Link to the rest at No Sweat Shakespeare

Of course, any ten-best list for which there are many candidates will raise questions and objections from all directions.

The comments to the OP list Spenser, Wordsworth, Keats, the Brontës and Gibbon as more deserving than some of those listed. Several lobbied for James Joyce, but others point out he was Irish not English.

As far as influential twentieth-century English authors, PG contends that some of the more modern writers can certainly be considered candidates to bump others off the list. What about Dame Agatha, Virginia Woolf, Dorothy Sayers, Dylan Thomas, J. K. Rowling, C.S. Lewis and J. R. R. Tolkien?

2 thoughts on “The 10 Best English Writers”

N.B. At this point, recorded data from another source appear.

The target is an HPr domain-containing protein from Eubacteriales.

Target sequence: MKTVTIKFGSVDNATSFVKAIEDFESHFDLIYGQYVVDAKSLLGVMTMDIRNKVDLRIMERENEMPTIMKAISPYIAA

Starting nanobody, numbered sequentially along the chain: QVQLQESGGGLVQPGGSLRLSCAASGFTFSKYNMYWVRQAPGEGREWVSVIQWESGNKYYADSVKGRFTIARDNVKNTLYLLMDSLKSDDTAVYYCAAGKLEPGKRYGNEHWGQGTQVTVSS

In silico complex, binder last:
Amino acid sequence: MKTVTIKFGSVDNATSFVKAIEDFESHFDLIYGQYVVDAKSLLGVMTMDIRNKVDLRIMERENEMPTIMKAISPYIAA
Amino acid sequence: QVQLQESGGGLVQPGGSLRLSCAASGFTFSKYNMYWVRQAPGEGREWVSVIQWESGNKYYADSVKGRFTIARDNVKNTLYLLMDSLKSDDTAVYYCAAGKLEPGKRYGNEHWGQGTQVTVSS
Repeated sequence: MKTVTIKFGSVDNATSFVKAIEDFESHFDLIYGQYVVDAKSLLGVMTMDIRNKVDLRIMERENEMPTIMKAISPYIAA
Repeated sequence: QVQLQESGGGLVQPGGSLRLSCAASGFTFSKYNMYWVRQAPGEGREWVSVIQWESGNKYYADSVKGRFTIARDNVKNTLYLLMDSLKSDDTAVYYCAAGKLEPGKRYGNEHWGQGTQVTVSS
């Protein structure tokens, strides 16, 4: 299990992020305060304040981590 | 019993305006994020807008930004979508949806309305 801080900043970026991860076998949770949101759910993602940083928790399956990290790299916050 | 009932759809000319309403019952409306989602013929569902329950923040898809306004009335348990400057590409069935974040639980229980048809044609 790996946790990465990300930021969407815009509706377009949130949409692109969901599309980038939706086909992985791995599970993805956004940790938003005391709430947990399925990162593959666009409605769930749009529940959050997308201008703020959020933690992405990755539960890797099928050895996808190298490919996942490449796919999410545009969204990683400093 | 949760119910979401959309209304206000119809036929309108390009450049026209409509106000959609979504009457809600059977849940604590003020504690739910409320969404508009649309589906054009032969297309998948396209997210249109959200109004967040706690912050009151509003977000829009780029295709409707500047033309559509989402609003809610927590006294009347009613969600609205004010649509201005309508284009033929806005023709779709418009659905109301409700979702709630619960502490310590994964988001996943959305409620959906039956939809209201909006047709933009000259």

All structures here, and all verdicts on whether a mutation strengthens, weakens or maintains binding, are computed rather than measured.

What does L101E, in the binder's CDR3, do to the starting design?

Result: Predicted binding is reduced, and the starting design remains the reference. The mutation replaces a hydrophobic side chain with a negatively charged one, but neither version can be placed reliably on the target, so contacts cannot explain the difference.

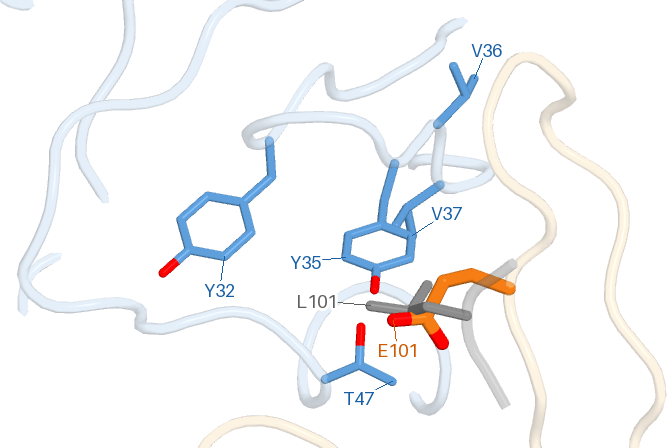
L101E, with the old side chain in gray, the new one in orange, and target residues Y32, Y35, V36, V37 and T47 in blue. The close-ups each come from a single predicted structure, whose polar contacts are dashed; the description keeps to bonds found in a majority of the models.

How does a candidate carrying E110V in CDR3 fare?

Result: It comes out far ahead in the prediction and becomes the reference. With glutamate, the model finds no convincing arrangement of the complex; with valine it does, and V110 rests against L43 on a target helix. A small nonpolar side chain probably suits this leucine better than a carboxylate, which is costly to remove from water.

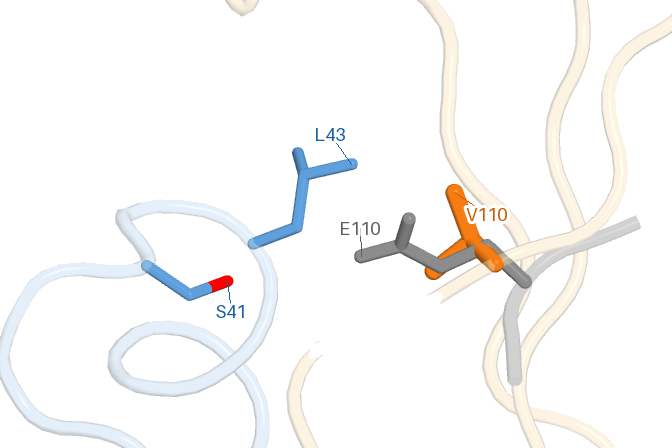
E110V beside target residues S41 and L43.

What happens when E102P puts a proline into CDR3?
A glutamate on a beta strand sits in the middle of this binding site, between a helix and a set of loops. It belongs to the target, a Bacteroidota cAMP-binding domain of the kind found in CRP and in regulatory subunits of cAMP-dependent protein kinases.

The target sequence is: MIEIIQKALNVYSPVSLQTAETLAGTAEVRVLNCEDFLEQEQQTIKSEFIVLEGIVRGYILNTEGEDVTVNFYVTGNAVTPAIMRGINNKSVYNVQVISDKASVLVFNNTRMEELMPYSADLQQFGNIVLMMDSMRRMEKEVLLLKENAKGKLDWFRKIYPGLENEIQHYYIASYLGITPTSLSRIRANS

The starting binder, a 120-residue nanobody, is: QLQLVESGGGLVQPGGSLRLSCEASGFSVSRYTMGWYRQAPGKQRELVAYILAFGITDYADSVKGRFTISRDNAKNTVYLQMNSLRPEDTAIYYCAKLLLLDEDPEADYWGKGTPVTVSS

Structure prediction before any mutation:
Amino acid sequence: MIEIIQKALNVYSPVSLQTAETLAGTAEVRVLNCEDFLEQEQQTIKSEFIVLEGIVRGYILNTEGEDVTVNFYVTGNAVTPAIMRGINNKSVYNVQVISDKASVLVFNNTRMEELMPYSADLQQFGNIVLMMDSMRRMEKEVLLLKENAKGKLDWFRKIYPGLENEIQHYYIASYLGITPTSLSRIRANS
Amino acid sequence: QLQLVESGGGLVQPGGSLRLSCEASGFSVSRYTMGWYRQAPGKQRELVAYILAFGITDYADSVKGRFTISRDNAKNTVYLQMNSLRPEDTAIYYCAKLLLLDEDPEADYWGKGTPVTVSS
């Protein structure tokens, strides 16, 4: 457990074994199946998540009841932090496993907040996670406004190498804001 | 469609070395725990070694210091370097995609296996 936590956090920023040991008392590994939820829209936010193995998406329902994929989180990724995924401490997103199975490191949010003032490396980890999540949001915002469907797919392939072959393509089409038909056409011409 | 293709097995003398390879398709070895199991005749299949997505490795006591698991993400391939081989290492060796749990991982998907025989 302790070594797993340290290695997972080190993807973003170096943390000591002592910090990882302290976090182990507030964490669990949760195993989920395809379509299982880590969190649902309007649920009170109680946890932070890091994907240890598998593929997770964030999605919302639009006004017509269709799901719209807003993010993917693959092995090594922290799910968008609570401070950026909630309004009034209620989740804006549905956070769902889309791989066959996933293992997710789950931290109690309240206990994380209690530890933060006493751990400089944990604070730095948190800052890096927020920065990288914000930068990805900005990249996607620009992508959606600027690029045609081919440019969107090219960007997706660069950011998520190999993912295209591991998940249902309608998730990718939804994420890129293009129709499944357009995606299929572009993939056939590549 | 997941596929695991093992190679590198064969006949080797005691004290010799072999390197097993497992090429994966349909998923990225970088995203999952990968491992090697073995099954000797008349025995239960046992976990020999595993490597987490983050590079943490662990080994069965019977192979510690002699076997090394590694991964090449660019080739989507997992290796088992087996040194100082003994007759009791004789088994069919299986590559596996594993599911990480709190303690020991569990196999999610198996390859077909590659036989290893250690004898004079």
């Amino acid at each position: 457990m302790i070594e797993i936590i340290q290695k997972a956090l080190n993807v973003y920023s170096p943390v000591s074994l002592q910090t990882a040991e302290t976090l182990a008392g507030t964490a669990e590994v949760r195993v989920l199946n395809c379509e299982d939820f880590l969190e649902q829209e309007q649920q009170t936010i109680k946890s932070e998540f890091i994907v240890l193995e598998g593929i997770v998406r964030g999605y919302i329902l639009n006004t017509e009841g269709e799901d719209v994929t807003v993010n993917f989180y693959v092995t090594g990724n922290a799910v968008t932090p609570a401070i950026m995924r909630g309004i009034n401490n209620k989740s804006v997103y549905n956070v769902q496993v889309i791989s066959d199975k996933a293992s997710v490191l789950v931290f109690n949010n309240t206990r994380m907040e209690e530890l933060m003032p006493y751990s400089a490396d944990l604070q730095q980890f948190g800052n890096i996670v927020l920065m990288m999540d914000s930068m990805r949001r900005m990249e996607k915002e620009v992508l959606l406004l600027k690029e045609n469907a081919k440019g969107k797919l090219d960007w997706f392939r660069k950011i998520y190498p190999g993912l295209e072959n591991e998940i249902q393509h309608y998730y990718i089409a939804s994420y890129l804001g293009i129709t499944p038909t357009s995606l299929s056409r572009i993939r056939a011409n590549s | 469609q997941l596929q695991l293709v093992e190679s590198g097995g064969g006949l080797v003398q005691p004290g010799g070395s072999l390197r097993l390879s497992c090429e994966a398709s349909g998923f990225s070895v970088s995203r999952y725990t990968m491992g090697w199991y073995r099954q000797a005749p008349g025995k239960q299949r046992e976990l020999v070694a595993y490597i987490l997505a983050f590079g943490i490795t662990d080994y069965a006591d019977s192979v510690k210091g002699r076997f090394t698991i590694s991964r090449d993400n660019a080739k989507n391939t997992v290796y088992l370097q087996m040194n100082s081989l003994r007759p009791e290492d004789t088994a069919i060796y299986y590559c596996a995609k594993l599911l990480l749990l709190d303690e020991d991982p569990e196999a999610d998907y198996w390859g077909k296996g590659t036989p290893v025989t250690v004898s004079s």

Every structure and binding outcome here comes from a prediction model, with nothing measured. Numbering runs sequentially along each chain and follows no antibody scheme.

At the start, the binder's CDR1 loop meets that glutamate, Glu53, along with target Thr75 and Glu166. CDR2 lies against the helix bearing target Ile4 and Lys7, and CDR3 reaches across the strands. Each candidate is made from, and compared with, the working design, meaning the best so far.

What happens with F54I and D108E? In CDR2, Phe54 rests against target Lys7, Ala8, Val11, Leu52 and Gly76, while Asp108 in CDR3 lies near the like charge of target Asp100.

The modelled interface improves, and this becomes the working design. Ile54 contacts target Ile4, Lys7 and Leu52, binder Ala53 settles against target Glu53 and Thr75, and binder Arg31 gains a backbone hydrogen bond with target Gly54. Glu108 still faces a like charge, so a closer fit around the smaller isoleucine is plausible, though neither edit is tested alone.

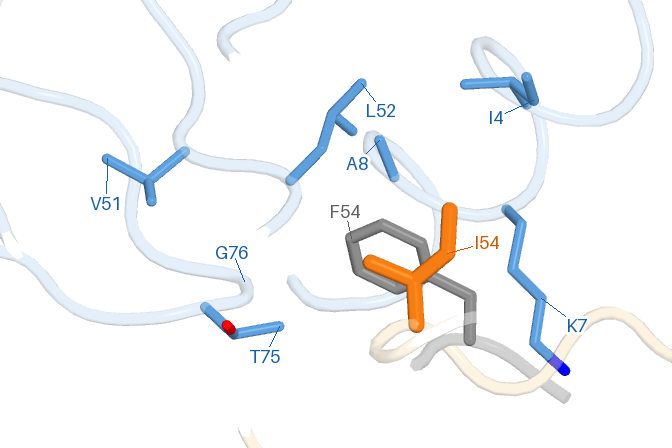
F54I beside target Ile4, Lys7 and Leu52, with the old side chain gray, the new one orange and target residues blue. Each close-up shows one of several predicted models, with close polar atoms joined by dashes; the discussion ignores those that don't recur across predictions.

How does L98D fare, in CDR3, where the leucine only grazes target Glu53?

  1. Well, Dame Agatha, Dorothy Sayers, J. K. Rowling, C. S. Lewis, and J. R. R. Tolkien are all disqualified by Bogus Syllogism No. 1:

    The Great Literature of the past, nowadays, is not very popular.
    Lit-fic is not popular either.
    Therefore, lit-fic is Great Literature; and contrariwise, if it isn’t, it ain’t.

    (Dylan Thomas was Welsh, of course. Virginia Woolf we will grant you.)

    Lest you think this exaggerated: Remember, the Critic par excellence, F. R. Leavis, originally excluded Dickens from his canon of great English authors – ‘The Great Tradition’, he had the nerve to call it – because Dickens was ‘a mere entertainer’. If your books actually entertain people, nothing can save you from being mere. And no mere anything can ever aspire to a place on the Ten Best of its kind. Lists like that are customarily reserved either for authors long and safely dead, or those whom nobody but a masochist would read voluntarily.

    Of ten thousand such bricks have we built the sepulchre in which the corpse of Literature is laid to rest.

    (Signed)
    H. Smiggy McStudge
    Noted Sepultural Architect, etc.